[Collected data]
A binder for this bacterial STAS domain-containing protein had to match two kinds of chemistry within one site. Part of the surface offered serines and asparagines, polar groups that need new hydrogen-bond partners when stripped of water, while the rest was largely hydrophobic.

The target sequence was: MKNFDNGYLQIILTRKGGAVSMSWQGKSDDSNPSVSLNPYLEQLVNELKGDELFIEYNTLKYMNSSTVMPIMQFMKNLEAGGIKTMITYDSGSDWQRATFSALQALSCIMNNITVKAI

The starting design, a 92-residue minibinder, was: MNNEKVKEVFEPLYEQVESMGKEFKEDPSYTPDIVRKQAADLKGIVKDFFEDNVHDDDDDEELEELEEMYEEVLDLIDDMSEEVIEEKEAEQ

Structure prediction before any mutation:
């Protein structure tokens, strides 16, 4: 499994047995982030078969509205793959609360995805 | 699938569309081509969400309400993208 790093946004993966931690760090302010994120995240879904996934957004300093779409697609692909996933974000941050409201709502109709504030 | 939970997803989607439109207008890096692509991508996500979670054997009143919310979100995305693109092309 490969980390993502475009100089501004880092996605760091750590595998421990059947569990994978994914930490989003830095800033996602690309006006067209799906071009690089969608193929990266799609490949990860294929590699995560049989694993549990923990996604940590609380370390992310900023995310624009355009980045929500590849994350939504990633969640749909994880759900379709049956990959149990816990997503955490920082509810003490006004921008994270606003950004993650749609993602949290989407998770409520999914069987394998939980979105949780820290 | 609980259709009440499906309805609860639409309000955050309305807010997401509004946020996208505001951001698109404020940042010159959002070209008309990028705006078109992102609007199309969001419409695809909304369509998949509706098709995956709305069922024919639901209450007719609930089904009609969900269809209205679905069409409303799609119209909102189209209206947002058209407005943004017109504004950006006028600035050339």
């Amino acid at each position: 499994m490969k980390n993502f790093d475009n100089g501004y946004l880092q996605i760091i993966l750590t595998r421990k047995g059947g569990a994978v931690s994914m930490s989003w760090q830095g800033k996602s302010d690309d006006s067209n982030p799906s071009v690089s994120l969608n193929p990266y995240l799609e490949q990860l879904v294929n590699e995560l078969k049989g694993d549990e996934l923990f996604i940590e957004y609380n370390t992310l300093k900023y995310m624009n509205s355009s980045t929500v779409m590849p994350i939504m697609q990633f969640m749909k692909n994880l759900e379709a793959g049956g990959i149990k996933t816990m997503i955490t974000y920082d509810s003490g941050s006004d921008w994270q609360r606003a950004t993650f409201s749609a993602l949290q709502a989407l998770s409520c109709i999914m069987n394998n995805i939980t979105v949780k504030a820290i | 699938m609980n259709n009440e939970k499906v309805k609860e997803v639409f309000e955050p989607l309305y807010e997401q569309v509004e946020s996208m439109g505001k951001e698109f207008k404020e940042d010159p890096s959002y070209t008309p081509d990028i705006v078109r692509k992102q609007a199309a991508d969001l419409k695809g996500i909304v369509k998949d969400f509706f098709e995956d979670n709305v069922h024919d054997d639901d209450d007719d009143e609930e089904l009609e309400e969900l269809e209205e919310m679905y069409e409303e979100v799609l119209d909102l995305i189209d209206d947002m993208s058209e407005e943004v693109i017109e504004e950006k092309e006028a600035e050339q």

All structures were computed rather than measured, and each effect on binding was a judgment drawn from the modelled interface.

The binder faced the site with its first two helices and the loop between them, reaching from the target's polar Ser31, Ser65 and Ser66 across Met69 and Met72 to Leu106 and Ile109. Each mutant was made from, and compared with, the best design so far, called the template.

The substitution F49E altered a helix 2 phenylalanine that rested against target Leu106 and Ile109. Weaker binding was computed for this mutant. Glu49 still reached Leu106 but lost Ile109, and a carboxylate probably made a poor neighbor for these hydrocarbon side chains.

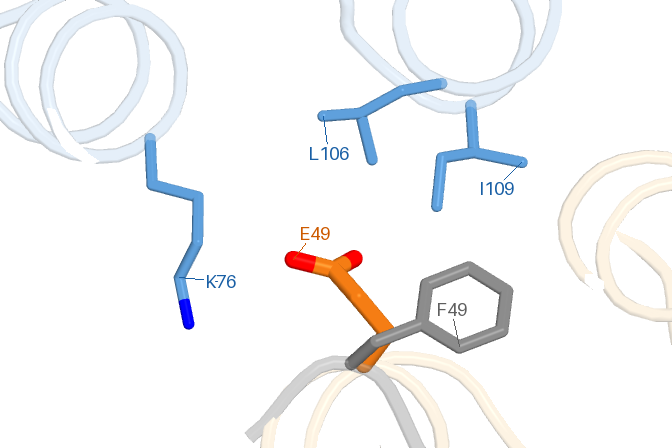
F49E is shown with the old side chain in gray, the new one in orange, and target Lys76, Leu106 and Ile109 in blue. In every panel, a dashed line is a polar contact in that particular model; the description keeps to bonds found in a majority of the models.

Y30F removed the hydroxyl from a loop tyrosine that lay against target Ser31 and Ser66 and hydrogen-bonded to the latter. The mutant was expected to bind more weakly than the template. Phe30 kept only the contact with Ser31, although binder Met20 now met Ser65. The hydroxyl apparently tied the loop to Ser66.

# Exercise prompt
Which lines above include "than"? Show each of them by copying it.

# Solution to this task
All structures were computed rather than measured, and each effect on binding was a judgment drawn from the modelled interface.
Y30F removed the hydroxyl from a loop tyrosine that lay against target Ser31 and Ser66 and hydrogen-bonded to the latter. The mutant was expected to bind more weakly than the template. Phe30 kept only the contact with Ser31, although binder Met20 now met Ser65. The hydroxyl apparently tied the loop to Ser66.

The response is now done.